In a 2004 paper entitled “Fire Management Impacts on Invasive Plants in the Western United States,” Jon Keeley, a biology professor at Occidental College in Los Angeles, declared that the presence of nonnative annual grasses – caused in many cases by years of prescribed burning and vegetation removal – has increased the cost and effort needed for fire prevention and suppression.
Researchers from universities all over the Western United States have studied historical records from the past 200 years and prehistoric data taken from tree ring and ocean floor carbon-deposit sampling.
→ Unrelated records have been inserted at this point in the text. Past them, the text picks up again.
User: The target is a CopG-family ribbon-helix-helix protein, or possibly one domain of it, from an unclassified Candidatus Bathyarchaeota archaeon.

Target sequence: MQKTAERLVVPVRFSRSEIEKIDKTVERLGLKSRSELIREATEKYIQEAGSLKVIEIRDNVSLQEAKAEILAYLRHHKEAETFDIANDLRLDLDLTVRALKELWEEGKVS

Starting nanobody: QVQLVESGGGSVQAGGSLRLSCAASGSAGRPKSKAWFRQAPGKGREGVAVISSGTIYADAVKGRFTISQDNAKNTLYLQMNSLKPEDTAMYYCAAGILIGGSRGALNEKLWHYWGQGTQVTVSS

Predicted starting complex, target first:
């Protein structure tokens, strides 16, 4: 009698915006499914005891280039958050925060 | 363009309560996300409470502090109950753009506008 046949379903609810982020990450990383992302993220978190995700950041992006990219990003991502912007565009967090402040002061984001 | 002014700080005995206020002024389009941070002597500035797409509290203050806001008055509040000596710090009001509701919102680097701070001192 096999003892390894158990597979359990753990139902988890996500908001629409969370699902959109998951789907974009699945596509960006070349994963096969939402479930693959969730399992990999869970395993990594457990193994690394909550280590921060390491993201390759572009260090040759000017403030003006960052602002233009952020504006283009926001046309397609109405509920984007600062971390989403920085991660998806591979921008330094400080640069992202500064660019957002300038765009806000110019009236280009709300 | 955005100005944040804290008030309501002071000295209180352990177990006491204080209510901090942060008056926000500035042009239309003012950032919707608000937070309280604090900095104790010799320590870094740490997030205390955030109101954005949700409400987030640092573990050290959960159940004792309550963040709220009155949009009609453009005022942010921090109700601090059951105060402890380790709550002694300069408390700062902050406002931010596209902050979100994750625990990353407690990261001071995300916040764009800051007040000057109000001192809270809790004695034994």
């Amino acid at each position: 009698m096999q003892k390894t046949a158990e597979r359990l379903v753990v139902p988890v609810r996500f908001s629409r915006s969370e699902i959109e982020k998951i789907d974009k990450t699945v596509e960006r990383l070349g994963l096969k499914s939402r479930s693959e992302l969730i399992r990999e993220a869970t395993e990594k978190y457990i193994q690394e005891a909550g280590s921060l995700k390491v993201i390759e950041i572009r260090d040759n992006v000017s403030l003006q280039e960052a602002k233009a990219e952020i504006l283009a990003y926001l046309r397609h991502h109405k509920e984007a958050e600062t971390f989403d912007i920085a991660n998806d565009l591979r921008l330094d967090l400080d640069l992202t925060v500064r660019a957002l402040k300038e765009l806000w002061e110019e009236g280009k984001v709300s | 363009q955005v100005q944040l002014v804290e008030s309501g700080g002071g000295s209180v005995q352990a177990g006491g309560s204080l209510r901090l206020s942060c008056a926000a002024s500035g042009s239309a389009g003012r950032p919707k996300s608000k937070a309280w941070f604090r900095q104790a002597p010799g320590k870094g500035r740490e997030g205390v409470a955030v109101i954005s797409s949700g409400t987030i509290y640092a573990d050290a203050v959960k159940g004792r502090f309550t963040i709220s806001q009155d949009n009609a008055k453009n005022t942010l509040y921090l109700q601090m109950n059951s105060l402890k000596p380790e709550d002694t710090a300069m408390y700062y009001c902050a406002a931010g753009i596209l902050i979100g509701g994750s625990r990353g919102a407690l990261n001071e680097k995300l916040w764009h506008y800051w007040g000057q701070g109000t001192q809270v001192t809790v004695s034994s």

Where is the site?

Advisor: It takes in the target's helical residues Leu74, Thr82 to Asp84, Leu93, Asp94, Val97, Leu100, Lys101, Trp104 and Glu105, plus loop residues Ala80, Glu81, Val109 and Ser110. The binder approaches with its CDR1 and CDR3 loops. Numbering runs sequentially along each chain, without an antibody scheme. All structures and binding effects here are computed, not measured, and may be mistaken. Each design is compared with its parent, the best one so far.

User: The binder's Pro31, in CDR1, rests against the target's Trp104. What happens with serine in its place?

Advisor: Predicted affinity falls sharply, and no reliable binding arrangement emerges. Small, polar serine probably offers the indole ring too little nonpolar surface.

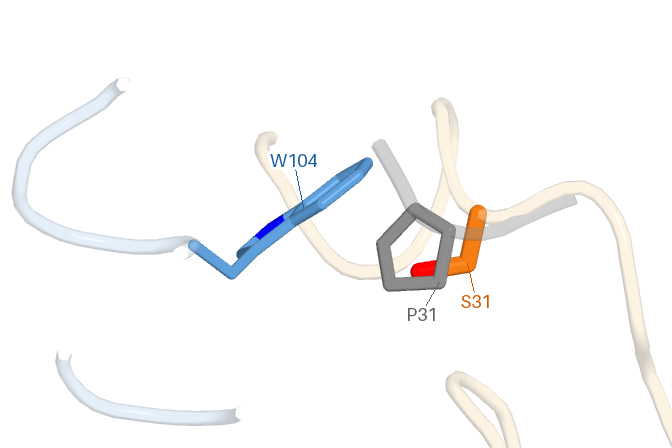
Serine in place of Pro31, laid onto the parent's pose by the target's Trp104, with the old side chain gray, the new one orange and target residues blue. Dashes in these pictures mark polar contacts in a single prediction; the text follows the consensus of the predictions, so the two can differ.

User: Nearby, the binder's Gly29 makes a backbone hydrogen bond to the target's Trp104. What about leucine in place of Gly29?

They have found that despite our best efforts to prevent large fires with prescribed burns and brush removal, fires have always been a regular occurrence on the land that today makes up California and other Western states.
Almost all Californians have some risk of losing everything in a wildfire, but modifying the landscape in a knee-jerk defensive reaction has, research indicates, unintended impacts. Unfortunately, making sure your house doesn’t burn down has more to do with the weather than it does with that scraggly stand of chaparral on the hillside across the street.
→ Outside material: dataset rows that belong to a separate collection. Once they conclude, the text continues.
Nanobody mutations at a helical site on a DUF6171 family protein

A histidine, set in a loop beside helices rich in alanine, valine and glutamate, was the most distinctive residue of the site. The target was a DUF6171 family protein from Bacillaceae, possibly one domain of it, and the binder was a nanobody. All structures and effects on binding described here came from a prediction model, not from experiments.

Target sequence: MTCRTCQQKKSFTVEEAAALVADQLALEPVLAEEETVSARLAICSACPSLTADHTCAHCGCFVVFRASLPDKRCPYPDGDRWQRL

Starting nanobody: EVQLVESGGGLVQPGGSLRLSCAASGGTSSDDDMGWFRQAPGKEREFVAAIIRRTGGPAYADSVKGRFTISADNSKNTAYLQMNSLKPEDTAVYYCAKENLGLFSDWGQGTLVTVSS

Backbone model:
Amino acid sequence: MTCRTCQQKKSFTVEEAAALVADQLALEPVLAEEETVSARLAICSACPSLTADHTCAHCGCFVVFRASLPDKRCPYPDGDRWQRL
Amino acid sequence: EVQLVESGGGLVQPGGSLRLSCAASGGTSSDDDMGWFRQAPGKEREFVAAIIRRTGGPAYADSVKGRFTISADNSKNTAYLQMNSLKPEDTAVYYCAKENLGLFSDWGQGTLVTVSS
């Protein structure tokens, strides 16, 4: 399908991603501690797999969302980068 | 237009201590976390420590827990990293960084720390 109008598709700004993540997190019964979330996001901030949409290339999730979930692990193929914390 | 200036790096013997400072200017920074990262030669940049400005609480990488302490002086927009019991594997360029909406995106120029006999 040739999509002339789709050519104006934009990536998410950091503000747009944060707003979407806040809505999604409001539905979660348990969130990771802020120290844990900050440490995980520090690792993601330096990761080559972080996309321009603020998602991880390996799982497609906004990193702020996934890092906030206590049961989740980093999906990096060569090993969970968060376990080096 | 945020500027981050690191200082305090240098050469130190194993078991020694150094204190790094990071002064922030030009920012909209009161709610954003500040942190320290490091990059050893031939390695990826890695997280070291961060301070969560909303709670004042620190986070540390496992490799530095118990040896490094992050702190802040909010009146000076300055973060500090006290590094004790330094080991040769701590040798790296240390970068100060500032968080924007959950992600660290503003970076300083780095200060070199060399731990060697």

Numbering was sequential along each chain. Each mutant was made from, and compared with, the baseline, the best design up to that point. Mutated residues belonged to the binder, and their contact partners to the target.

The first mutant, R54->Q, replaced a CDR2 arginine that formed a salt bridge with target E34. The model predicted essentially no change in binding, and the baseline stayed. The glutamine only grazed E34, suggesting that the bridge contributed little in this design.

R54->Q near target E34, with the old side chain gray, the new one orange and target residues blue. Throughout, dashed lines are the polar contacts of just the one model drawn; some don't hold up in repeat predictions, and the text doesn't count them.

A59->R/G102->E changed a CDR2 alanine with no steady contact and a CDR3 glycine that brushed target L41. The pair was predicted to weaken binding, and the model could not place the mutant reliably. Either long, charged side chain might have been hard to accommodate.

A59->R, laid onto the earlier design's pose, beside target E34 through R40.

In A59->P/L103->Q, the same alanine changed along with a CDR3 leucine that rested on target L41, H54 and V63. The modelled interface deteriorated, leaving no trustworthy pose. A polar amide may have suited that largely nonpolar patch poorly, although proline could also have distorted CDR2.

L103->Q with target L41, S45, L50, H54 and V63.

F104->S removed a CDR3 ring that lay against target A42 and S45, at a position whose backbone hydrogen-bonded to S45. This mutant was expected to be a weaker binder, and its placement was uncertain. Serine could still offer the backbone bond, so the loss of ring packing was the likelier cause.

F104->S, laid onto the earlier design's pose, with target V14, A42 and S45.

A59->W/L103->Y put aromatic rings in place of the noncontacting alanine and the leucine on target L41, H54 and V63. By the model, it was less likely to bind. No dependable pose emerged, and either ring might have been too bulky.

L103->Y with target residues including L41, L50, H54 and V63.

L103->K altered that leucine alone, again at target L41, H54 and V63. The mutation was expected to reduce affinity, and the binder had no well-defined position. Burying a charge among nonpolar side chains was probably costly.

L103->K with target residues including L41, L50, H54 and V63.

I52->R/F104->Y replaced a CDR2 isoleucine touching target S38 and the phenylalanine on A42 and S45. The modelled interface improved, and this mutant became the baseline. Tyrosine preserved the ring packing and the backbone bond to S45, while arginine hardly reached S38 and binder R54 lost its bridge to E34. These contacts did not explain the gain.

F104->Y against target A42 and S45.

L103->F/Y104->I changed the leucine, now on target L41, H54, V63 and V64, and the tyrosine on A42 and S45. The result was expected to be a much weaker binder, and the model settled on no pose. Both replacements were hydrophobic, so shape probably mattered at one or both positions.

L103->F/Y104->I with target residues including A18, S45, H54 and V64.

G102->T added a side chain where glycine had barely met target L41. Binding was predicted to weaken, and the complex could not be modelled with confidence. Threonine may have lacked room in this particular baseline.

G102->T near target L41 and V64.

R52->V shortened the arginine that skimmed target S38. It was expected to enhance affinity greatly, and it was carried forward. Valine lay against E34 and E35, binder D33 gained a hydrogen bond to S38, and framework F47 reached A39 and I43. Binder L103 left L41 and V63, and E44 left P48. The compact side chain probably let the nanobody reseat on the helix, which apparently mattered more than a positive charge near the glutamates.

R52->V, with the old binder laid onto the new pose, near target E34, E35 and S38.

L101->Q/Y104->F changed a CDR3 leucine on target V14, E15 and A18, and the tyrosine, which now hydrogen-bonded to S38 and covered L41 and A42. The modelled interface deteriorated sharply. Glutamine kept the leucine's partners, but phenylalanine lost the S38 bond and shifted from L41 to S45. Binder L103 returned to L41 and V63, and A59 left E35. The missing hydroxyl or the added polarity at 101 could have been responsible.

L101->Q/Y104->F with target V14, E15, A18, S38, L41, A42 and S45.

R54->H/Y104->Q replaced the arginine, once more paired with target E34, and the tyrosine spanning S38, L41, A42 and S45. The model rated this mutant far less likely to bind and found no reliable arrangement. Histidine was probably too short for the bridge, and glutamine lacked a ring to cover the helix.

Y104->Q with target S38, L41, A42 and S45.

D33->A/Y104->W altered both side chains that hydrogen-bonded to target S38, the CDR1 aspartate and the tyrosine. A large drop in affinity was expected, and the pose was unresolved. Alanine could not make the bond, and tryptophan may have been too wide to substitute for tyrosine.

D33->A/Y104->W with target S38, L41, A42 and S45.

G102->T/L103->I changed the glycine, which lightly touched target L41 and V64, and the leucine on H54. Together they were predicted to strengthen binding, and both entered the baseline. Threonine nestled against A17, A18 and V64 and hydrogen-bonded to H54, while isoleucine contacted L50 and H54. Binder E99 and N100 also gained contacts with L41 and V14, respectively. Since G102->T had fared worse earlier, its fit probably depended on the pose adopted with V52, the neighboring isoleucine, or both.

That doesn’t mean we have to be apathetic about fire prevention, but instead of frantically chopping down every flammable-looking plant in sight as a measure of defense, we ought to consider the years of scientific research showing that the solution lies within our own communities.
We are already familiar with the concept of defensible space around buildings, but if you live near wildland, you simply need to accept a certain level of risk. Investing in roof sprinklers and fire-retardant gels is going to work a lot better (and cost everyone else less) than hacking up the very natural environment that is probably the reason you bought a house in such a location to begin with. Halsey suggests that citizen emergency response teams – a concept often brushed aside by authorities – are a great way to deal with spot fires while getting people involved in their own fire protection efforts.
When it comes to fires, Californians are generally adept at getting together to take care of a problem, but as climate and water supply change and the frequency of fires increases, a special effort is called for. Let’s not leave it up to someone else to engage in environmentally damaging fire suppression programs that in the long run do more harm than good. Assess your level of risk, get educated, and get on deck to help out.
Chaparral: A shrub endemic to California and north Baja California, Mexico, with variants existing in Mediterranean climates around the world.
Fuel breaks: A strip of land where vegetation and debris have been removed to prevent fire from crossing it.
Prescribed burn: Fire applied in a somewhat controlled manner in order to manage flammable vegetation.
Type conversion: The process by which a nonnative species replaces a native one, either by destroying or replacing it.
Defensible space: An area around a structure cleared of vegetation and flammable materials to slow the advance of wildfire.